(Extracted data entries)
◇ ◇ ◇ ◇ ◇

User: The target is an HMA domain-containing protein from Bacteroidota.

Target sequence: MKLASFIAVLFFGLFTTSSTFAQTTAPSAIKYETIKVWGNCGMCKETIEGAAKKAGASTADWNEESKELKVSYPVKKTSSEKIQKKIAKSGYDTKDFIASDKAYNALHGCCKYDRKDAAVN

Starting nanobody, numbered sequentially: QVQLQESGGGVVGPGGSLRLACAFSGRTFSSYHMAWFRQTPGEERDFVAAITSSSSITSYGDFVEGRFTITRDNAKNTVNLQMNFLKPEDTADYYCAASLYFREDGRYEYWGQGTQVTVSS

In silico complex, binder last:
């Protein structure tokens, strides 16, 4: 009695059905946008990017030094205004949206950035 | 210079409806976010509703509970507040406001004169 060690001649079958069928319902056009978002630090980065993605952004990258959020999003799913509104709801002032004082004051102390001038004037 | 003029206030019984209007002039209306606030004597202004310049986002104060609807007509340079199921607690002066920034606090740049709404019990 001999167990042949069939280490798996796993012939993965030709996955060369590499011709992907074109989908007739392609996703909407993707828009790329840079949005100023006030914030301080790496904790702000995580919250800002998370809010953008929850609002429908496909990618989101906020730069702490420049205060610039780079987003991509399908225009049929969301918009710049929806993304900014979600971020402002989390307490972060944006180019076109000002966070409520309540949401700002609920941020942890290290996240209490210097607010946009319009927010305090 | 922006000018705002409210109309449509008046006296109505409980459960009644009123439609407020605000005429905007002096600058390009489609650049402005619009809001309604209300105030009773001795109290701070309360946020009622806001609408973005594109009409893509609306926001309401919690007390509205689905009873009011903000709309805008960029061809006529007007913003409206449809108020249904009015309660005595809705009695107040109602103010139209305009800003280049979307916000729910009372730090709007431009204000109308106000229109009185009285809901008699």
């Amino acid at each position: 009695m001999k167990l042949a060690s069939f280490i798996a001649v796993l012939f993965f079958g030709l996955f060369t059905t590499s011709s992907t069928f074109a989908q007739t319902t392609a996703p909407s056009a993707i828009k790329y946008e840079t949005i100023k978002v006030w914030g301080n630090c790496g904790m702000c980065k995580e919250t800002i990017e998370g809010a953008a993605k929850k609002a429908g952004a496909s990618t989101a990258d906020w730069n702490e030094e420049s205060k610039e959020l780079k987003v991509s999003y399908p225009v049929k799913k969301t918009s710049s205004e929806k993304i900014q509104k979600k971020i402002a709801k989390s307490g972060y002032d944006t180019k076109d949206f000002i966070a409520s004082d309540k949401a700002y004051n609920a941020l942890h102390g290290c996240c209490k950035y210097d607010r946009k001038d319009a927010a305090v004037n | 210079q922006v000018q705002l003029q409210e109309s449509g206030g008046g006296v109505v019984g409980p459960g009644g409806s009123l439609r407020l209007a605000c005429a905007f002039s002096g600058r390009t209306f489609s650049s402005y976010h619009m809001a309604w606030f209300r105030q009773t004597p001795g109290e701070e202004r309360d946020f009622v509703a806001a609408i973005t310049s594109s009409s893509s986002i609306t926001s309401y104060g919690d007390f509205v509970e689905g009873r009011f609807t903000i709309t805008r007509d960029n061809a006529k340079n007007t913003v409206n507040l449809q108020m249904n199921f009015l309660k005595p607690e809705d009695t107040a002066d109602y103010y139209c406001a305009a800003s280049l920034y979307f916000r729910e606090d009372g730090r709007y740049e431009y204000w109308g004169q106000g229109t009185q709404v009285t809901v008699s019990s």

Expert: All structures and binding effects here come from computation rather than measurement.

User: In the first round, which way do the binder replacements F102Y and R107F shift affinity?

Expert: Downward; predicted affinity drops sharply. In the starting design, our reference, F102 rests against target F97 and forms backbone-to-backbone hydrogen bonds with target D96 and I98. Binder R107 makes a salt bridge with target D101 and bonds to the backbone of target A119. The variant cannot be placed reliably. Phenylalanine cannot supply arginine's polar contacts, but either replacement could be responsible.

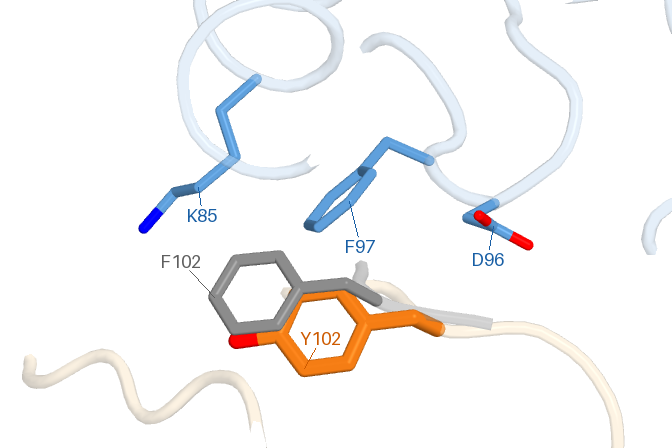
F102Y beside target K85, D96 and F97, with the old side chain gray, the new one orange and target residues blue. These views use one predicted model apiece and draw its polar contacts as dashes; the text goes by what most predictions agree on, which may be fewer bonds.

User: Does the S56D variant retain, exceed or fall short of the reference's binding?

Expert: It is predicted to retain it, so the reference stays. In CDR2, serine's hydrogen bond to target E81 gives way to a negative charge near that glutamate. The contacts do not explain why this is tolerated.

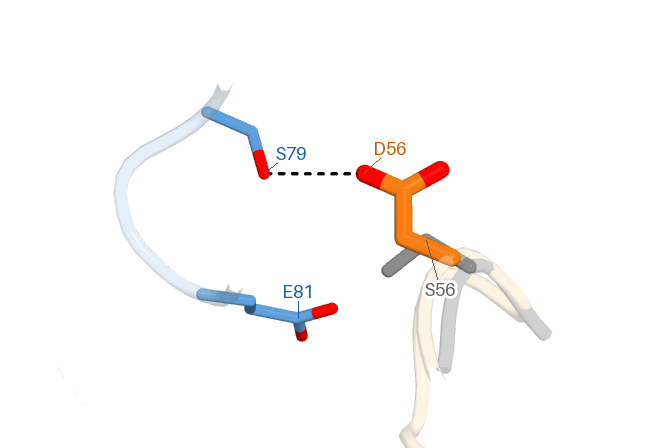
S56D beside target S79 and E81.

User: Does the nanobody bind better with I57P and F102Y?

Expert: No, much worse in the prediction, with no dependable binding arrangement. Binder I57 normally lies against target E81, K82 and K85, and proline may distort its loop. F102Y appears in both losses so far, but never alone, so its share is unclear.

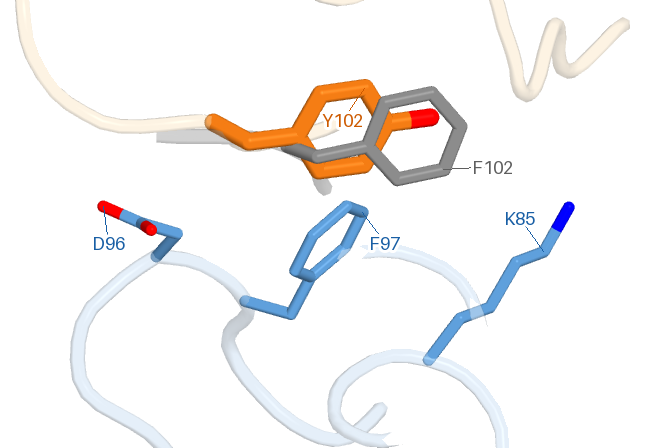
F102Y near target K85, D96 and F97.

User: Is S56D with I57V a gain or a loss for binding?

◇ ◇ ◇ ◇ ◇

Starting at the line that contains "F102Y near target K85, D96 and F97.", restate word for word every line through the last one in the records above. Return nothing else.

SOLUTION TO THIS PROBLEM:
F102Y near target K85, D96 and F97.

User: Is S56D with I57V a gain or a loss for binding?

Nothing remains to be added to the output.